Withheld at a rate of 35% by the company (in particular the bank) providing the taxable benefit, and refundable to taxpayers domiciled in Switzerland who regularly declare their income and assets, it is intended to encourage fiscal probity.

== Description ==
The withholding tax was officially introduced on January 1, 1944, following a Federal Council decision of September 1, 1943, by virtue of the extraordinary powers it had obtained at the outbreak of World War II, with the aim of combating fraud and increasing tax revenues. Initially levied on movable capital and lottery winnings, it was extended the following year to life insurance, life annuities and pensions. It is levied on individuals and companies with domicile, headquarters, assets or economic activities in Switzerland. It has only had a constitutional basis since 1959.

The withholding tax primarily affects interest paid on debt securities issued by Swiss borrowers, interest on assets deposited in Swiss banks, dividends distributed by Swiss companies, and income from units in Swiss investment funds. It is also levied on cash winnings in excess of fifty francs from lotteries held in Switzerland, as well as on capital benefits, annuities, and life annuities under life insurance.

=== Refund ===
Withholding tax is refunded by the cantons (in the form of a deduction from taxes) to individuals with residence in Switzerland, providing they regularly declare the returns concerned and the capital that generated them.
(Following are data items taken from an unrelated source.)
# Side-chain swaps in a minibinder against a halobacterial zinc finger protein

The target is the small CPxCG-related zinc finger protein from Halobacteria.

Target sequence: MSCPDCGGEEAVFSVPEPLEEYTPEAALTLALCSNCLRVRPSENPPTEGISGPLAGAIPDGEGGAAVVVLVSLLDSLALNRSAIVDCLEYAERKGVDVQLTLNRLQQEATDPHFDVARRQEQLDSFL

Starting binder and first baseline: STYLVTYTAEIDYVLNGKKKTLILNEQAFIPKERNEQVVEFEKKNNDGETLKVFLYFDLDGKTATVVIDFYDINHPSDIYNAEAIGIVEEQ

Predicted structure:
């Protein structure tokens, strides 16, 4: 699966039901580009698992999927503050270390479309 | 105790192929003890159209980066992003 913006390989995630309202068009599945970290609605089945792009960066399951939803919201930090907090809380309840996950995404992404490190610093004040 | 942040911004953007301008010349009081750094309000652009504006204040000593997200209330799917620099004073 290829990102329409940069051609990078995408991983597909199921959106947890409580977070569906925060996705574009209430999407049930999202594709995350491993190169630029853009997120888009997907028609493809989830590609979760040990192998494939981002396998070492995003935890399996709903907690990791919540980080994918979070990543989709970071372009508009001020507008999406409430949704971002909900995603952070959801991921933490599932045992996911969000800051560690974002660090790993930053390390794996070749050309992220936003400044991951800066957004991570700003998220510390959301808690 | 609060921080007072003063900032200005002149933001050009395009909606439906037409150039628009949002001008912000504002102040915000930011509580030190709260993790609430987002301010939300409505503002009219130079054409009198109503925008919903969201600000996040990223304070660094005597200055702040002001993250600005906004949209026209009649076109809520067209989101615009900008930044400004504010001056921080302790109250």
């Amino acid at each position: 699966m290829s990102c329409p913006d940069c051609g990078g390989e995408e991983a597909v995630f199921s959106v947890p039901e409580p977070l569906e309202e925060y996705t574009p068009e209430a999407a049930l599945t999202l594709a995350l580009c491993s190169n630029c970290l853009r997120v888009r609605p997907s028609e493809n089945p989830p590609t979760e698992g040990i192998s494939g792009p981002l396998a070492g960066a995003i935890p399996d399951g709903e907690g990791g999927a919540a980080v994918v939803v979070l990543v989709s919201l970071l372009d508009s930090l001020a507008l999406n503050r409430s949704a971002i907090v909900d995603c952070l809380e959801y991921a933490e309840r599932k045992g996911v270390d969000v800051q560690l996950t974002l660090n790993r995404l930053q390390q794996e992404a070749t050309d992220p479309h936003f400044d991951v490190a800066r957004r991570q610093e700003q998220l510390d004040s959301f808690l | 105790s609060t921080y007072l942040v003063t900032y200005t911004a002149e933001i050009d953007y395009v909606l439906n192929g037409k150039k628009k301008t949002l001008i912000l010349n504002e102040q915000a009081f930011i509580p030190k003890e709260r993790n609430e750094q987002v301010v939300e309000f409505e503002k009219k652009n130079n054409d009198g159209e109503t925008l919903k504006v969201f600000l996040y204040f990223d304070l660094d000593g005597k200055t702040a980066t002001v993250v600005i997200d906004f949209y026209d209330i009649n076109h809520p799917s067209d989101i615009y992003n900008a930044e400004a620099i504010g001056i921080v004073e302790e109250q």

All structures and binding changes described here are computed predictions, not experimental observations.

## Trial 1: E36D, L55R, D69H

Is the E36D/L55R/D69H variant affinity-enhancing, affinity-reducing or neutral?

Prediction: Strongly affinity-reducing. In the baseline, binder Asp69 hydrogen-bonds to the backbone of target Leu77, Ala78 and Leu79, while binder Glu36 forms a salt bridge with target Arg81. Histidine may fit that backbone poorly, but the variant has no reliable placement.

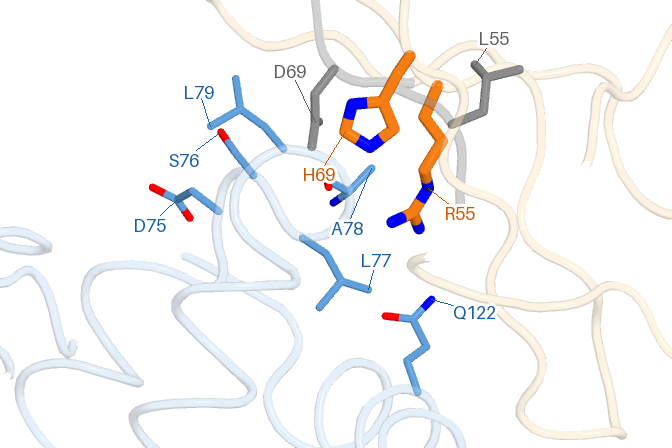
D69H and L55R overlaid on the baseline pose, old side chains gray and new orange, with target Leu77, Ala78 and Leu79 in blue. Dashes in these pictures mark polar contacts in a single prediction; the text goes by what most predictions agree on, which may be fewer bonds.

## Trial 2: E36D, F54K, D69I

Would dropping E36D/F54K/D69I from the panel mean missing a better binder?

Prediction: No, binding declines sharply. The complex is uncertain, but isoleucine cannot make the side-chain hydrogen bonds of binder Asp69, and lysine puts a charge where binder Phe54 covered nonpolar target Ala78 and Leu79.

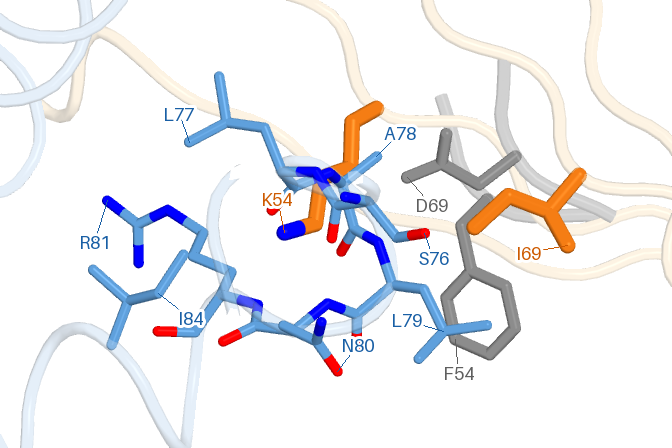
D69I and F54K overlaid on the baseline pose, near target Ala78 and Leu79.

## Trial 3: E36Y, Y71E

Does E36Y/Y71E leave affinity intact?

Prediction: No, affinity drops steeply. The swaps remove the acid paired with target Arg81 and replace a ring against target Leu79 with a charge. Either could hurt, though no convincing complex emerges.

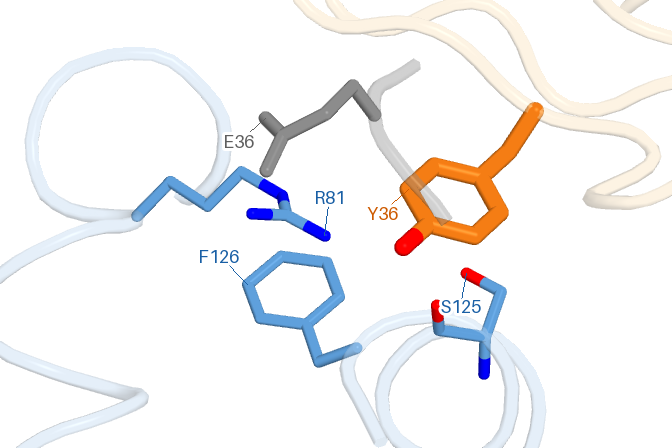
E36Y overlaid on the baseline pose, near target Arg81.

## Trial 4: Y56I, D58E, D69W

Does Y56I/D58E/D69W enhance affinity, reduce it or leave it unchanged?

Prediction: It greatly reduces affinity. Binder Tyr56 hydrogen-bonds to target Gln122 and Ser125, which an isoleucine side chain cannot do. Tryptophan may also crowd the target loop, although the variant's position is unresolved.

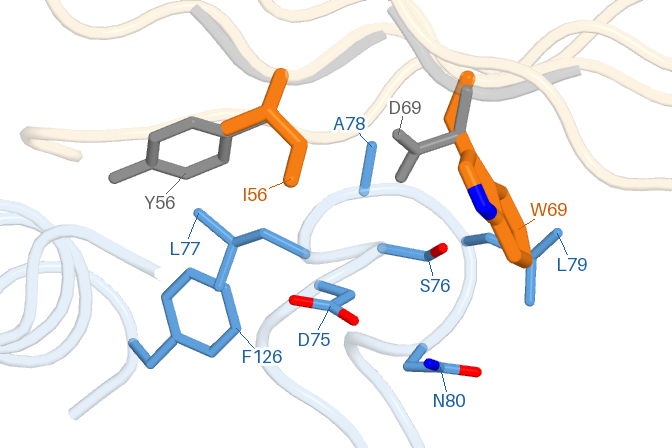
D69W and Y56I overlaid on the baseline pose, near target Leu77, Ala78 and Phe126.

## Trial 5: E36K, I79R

It is reimbursed by the Federal Tax Administration to legal entities domiciled in Switzerland, as long as they regularly declare the income concerned as yield.

Persons domiciled abroad may claim reimbursement of withholding tax if their country of residence has concluded a double taxation agreement with the country levying the tax.

=== Tax rates ===
The withholding rate has been 35% since 1976, except for life insurance benefits, which are taxed at 8%, and life annuities and pensions, which are taxed at 15%.

Initially set at 15% in 1944, the rate rose to 25% in 1945, then to 27% in 1958 and 30% in 1967.

=== Revenue ===
In 2003, tax revenues amounted to CHF 22.5 billion and refunds to CHF 20.9 billion. In 2021, this difference will amount to 4.9 billion francs, or 6.4% of total federal revenues.

The cantons have received 10% of net revenues since 2008 (6% since 1967 and 12% since 1971).

=== Reforms ===
In December 2021, the Federal Assembly passed a bill abolishing the withholding tax levied on Swiss corporate bonds, in order to make them more attractive. The request for a referendum was granted in May 2021, and the vote took place on September 25, 2022, when the people narrowly rejected the amendment to the law with 52% of "no" votes.

== Legal basis ==

- Federal Constitution of the Swiss Confederation archive of April 18, 1999 (as of February 13, 2022), SR 101, art. 132 archive para. 2.
- Federal Law on Withholding Tax archive of October 13, 1965 (as of January 1, 2022), RS 624.21.
- Withholding tax ordinance archive of December 19, 1966 (as of January 1, 2022), RS 624.211.